Каждый гражданин по нашим законам имеет право на труд, на жилье, на образование и т.д. Звучит красиво. И в этом есть некая доля истины. Но во всем этом есть другая сторона: каждый гражданин ОБЯЗАН! А что это означает на деле? На деле это означает то, что каждый гражданин сам или через членов семьи прикреплен к месту работы (иначе — он преступник, тунеядец) и к месту жительства (иначе он опять-таки преступник, нарушающий паспортный режим). Территориальные и производственные перемещения сильно затруднены. Они осуществляются, но либо по блату и за взятки, либо по служебной надобности и с ведома властей. Свободно по стране просто по личной надобности могут перемещаться исключительные личности, главным образом — уголовники. Рядовой гражданин без личных связей и служебных привилегий не сможет просто найти, где ночевать и чем питаться. И средств не хватит. И милиция сцапает. А те блага, которыми человек располагает по праву на месте работы и жительства, даются ему в зависимости от служебного ранга. Народ имеет их по принципу «жри, что дают». У привилегированных слоев есть преимущества, но реализация их обходится дорого (о чем ниже). Что из себя представляет, например, бесплатная медицина и школа, теперь стало предметом насмешек повсеместно. Граждане бессильны повлиять на систему школьного образования. И то, что большинство детей представителей народа заранее обречено воспроизводить этот самый народ, теперь закреплено всей системой школьного образования и приема в высшие учебные заведения, дифференциацией и иерархизацией ее.
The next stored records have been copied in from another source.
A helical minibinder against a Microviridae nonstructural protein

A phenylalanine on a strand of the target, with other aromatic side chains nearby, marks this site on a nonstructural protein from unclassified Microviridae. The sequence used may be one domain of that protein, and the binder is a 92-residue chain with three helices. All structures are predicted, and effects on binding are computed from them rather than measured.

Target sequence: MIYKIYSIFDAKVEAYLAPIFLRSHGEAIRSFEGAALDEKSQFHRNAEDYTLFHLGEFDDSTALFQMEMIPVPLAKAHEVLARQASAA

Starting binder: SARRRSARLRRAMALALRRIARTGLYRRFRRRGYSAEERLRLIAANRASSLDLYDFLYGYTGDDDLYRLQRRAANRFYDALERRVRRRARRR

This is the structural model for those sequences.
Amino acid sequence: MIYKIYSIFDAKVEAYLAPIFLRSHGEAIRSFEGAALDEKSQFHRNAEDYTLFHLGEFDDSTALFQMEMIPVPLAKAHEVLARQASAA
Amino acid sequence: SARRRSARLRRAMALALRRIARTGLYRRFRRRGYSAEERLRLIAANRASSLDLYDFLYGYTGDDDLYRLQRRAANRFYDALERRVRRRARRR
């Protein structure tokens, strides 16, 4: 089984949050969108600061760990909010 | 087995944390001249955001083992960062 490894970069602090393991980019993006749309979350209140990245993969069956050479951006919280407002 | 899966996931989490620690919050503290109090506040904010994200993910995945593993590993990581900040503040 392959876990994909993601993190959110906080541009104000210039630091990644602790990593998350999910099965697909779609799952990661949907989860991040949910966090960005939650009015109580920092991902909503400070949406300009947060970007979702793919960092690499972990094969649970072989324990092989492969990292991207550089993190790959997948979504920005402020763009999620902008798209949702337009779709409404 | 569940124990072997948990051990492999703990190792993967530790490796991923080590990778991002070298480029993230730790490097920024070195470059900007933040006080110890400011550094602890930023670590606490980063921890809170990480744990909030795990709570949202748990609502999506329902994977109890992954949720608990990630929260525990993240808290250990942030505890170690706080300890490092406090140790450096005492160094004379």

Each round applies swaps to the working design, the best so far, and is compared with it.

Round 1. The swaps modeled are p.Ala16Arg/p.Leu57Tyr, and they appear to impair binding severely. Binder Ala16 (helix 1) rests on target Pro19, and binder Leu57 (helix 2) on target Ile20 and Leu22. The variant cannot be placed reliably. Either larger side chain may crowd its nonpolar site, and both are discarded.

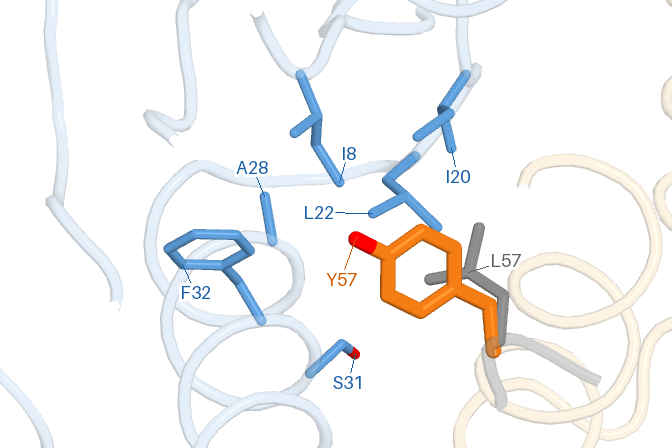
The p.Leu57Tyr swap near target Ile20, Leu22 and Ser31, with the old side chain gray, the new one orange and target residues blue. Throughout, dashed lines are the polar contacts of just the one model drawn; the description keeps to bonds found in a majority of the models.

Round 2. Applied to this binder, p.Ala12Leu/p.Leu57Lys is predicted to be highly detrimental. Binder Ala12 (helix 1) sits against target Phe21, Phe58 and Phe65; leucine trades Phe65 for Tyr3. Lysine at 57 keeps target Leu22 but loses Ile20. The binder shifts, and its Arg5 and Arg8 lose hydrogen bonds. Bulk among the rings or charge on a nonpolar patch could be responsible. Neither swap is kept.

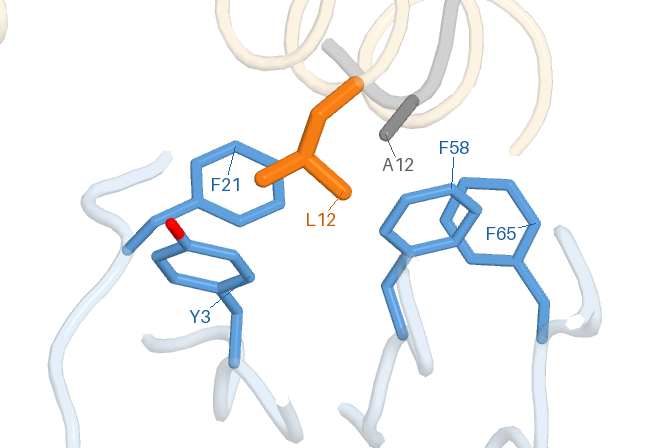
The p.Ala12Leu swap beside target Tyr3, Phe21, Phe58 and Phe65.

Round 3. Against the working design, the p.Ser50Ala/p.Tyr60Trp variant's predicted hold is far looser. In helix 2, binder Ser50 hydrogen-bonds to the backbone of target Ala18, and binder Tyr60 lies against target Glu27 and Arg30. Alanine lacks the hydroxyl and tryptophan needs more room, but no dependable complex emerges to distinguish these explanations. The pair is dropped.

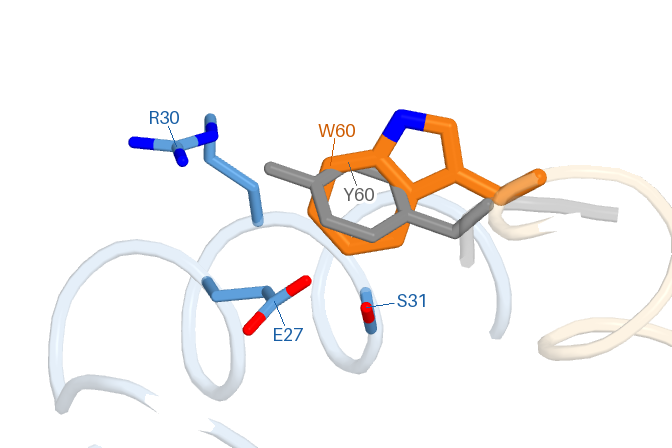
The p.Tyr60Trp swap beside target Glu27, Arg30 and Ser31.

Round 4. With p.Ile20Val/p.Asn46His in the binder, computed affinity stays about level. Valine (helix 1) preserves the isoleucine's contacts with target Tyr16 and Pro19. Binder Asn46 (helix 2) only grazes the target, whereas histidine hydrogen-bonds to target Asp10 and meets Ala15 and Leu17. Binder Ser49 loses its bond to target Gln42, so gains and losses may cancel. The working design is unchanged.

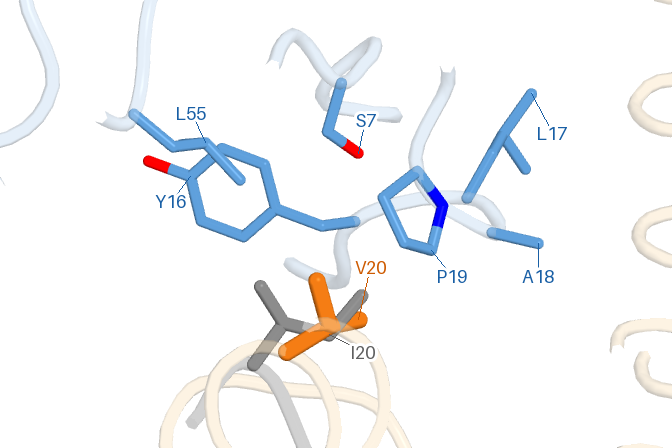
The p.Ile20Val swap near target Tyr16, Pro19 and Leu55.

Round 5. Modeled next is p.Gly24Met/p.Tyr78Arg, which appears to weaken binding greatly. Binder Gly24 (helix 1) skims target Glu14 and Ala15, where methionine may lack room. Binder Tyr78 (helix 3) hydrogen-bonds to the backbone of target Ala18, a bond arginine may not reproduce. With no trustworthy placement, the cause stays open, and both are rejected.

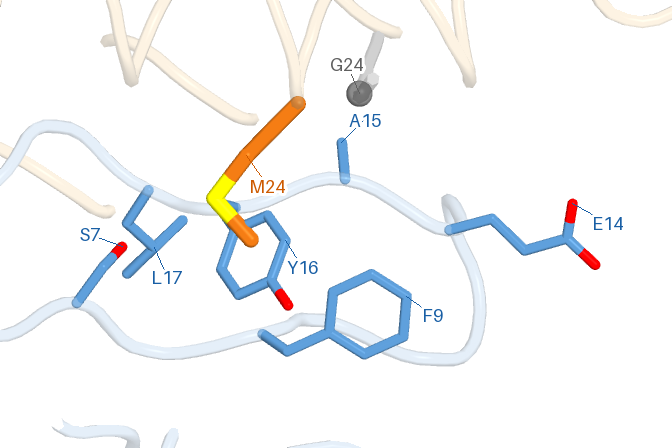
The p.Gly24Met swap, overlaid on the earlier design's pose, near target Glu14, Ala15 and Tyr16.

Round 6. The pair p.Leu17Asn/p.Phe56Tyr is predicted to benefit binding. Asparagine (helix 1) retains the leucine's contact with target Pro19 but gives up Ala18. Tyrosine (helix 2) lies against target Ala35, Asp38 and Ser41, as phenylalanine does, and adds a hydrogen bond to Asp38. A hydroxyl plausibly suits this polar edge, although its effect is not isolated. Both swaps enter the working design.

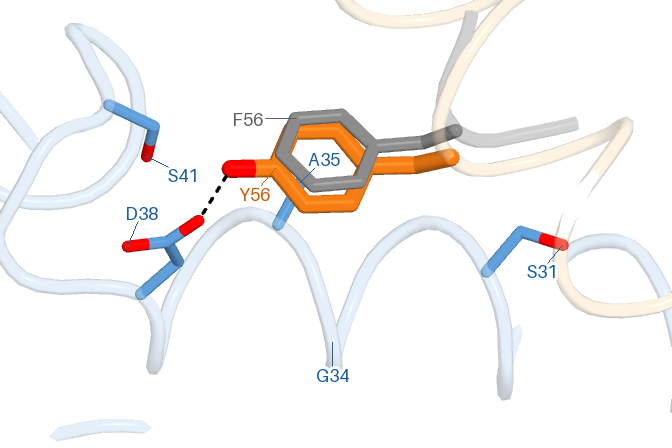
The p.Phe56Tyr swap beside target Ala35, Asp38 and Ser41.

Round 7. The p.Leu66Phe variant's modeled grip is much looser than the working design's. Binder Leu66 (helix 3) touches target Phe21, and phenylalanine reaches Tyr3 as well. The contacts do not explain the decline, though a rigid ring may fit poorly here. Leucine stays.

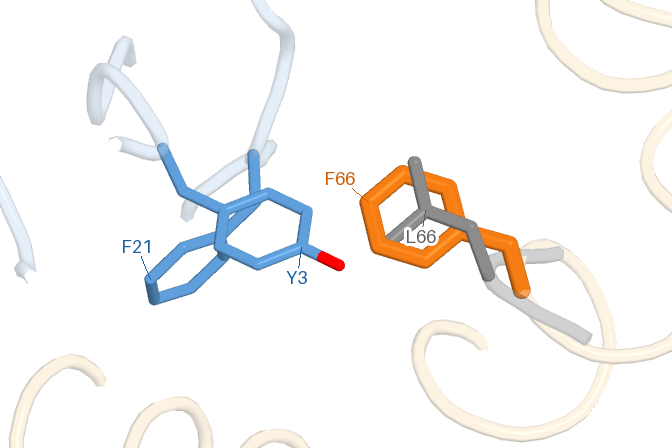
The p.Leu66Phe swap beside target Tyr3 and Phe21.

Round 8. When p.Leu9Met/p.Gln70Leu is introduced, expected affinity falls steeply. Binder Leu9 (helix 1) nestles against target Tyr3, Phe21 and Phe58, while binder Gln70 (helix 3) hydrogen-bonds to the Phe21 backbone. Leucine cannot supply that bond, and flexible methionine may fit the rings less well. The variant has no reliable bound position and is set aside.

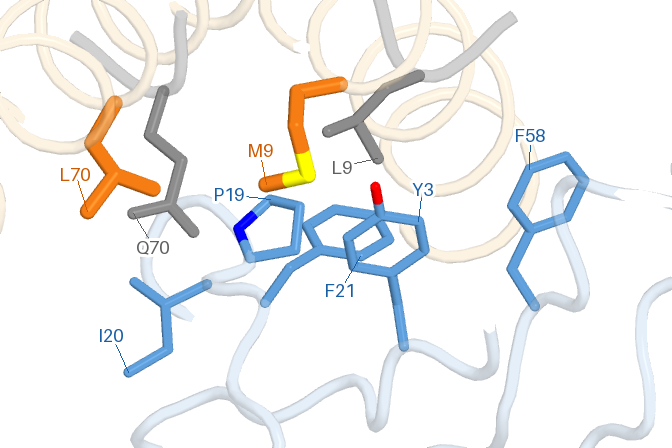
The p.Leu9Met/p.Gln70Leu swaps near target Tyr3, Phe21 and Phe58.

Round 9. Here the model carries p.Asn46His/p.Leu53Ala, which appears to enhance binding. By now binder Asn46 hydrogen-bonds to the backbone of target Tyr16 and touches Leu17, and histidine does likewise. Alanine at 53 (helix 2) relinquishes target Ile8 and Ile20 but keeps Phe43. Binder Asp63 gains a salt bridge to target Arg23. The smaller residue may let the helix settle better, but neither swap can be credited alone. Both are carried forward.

Каждый гражданин находится так или иначе под неусыпным надзором и давлением коллектива, где он прикреплен и от которого зависит во всех жизненно важных отношениях. А интересы коллектива («мы») превыше интересов индивида («я»). Плюс к тому — общественные организации (партийная, комсомольская) и специальные органы (КГБ, МВД, цензура, всяческие реакционные и прочие советы, административные комиссии, суды). Общество располагает практически неограниченными средствами подавить всяческое стремление индивида к личностной независимости и более или менее свободным поступкам («своеволие»). Официальная идеология и мораль закрепляют это; характеристика индивида, данная ему в его коллективе (обычно — негласно), следует за ним повсюду (через первые отделы, отделы кадров, партийные и комсомольские органы, добровольных информаторов), и он не имеет никакой возможности скрыться, спрятаться, «замаскироваться».